数十キロベースのロングリードのシーケンスにより、完全長ゲノム配列の作成、mRNAアイソフォームのリストアップ(Iso-Seq)、といった従来の手法では対応が難しかった場面で有効です。また、PCRを用いない、1分子レベルでリアルタイムに塩基を読み取るシーケンス法になりますので、増幅によるGCバイアスのリスクを排除できます。

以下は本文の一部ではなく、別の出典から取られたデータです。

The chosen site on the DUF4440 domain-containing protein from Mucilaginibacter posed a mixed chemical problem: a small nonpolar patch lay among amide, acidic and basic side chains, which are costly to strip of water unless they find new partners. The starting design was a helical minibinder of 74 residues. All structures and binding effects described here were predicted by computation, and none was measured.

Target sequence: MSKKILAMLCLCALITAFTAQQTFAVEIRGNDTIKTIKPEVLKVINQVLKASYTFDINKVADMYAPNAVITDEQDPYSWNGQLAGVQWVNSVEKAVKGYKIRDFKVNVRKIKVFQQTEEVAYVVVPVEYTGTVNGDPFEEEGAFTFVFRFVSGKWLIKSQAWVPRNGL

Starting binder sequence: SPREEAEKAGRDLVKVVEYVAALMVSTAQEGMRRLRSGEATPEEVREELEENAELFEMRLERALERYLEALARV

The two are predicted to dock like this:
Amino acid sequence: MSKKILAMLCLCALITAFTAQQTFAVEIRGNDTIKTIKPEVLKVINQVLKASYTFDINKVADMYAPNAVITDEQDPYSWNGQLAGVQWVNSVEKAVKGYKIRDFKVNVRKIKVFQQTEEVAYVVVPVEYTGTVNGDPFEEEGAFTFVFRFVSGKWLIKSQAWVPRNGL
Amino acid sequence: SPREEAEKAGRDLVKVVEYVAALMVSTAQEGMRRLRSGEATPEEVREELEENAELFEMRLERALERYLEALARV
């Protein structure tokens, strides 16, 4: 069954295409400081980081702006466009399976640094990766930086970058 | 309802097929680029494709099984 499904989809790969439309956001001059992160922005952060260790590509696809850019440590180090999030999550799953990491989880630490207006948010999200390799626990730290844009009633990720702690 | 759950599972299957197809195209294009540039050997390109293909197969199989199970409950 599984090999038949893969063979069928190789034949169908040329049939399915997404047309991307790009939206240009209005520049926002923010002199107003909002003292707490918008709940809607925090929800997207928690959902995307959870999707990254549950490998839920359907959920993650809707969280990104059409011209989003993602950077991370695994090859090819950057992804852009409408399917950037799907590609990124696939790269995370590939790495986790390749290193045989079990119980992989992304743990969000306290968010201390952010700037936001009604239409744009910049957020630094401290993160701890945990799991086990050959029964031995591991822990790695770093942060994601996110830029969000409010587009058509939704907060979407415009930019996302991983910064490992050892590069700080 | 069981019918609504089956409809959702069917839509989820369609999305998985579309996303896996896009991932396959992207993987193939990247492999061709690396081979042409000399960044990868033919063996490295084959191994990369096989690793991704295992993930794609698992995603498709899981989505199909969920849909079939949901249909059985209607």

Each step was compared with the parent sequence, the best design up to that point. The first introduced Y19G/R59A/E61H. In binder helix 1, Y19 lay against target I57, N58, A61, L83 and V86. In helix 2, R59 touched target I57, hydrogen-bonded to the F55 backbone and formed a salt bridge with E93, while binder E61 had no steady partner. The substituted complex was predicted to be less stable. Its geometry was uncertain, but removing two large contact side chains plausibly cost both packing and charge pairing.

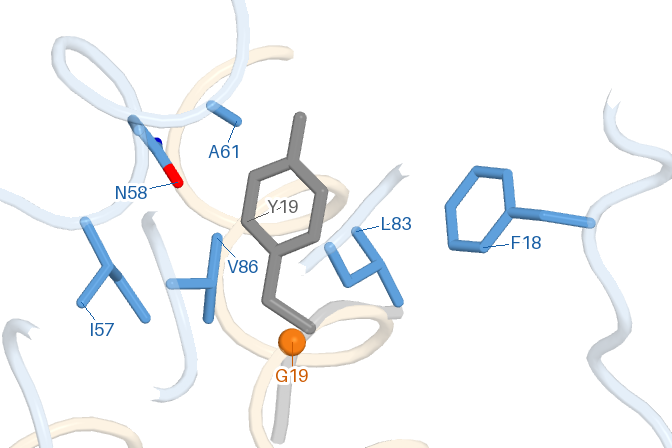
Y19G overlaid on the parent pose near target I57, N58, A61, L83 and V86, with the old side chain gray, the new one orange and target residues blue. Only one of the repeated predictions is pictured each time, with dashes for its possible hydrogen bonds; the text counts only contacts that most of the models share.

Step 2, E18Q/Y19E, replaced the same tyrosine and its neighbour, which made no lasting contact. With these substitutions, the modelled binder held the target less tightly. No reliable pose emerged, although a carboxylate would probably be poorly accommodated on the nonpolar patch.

本サービスでは、取得データ量、リード長・精度の異なる複数の仕様で対応が可能です。
目的やご要望に応じて、最適な仕様でご案内をします。
【1 Cell Run】
PacBio Revio(HiFi Read) :60~90Gb程度/Cell
【相乗りプラン】
PacBio Revio(HiFi Read, 200Mb):ゲノムサイズ10Mb未満のバクテリア向け
PacBio Revio(HiFi Read, 500Mb):ゲノムサイズ25Mb未満のバクテリア向け
* 取得データ量 1Gb, 5Gb の相乗りプランもございます。
PacBio Revio(
fig.1)(
fig.2)(
fig.3)(
fig.4)
PacBio Revioは、ヒトHiFiゲノムを1年間に1300サンプル解析できる能力を有しており、PacBio Sequel IIeシステムと比較して 20 倍超の演算能力を持ちます。HiFi シーケンスでは、90% の塩基が≥ Q30、リード精度の中央値が≥ Q30 という優れた精度により信頼性の高い結果が得られます。
【データ解析】
・de novo Assembly解析
・Annotation解析
* 解析に必要な取得データ量の目安:ゲノムサイズの20倍以上
・Mapping, Variant call, Annotation解析
・SV、CNV解析
* 解析に必要な取得データ量の目安:ゲノムサイズの15倍以上
PacBioシーケンスの特徴
ロングリード
数十キロベースのロングリードのシーケンスは、ゲノム全体を調べ、様々な構造変化を網羅的に把握することに長けています。また、完全長ゲノムを決定する際には、リードの短い従来法に比べ、コンティグの数を減らす(ギャップの数を減らす)ことができます。さらに、mRNAなどの転写産物の全長を 1リード内に収めることも可能であるため、高い精度でアイソフォーム(スプライシングバリアント)を同定することも可能となります。
高い精度
ライブラリー調製の工程で PCR 増幅を行わないため、増幅時のエラーや GCバイアスの影響を受けることなく、また、シーケンスエラーもランダムに発生するため、非常に精度の高いコンセンサス配列を得ることが可能です。得られたロングリードのコンセンサス精度は 「99.999%」 を超えます。このため、de novo Assembly解析やターゲットリシーケンスに非常に効果的です。
高精度ロングリード HiFiリード について
Circular Consensus Sequencing (CCS) を用いてHiFiリードを生成することで、取得データ量は制限を受けますが、より高精度なロングリードのデータを取得することが可能です。
高精度ロングリードである HiFi Read では、de novo Assembly解析に必要な取得データ量の目安が、ゲノムサイズの20倍以上となります。
PacBioシーケンスが有効なアプリケーション例
完全長ゲノム配列の作成(全ゲノムシーケンス)(fig.5)
従来の次世代シーケンスで用いられる、数百塩基単位のショートリードをアセンブルして完全長ゲノムの構築を目指す方法では、多くのコンティグが作られ、たくさんのギャップ(隙間)ができていました。
それに対し、数十キロベースの超ロングリードを獲得できるPacBioシーケンスでは、コンティグも少なく、ギャップが生まれにくいことから、完全長ゲノム配列の作成を目指す場合に非常に有効な手段となります。
リピート配列のシーケンス(fig.6)
従来のショートリードをアセンブルする方法では、各リード同士が似た配列となるため、リピート領域の中の繋がり方や、リピートの数が判別しにくいため、埋まりきらない領域として残っていました。
それに対し、PacBioの超ロングリードであれば、リピート領域の入り口から出口までを1つのリードでカバーできるため、リピート領域全体を決定することが可能となります。
mRNAアイソフォームのリストアップ(Iso-Seq)(fig.7)
ショートリードをアセンブルする従来の次世代シーケンサーを用いたRNA-Seqでは、アイソフォーム(スプライシングバリアント)の判別が困難でした。
それに対し、ロングリードのPacBioシーケンスでは、1つのリードで mRNA 分子全体を網羅することができる(mRNAの全長を 1リードでシーケンスできる)ため、多様なアイソフォームが混在する場合でも、それらを区別して、特性を評価することが可能です。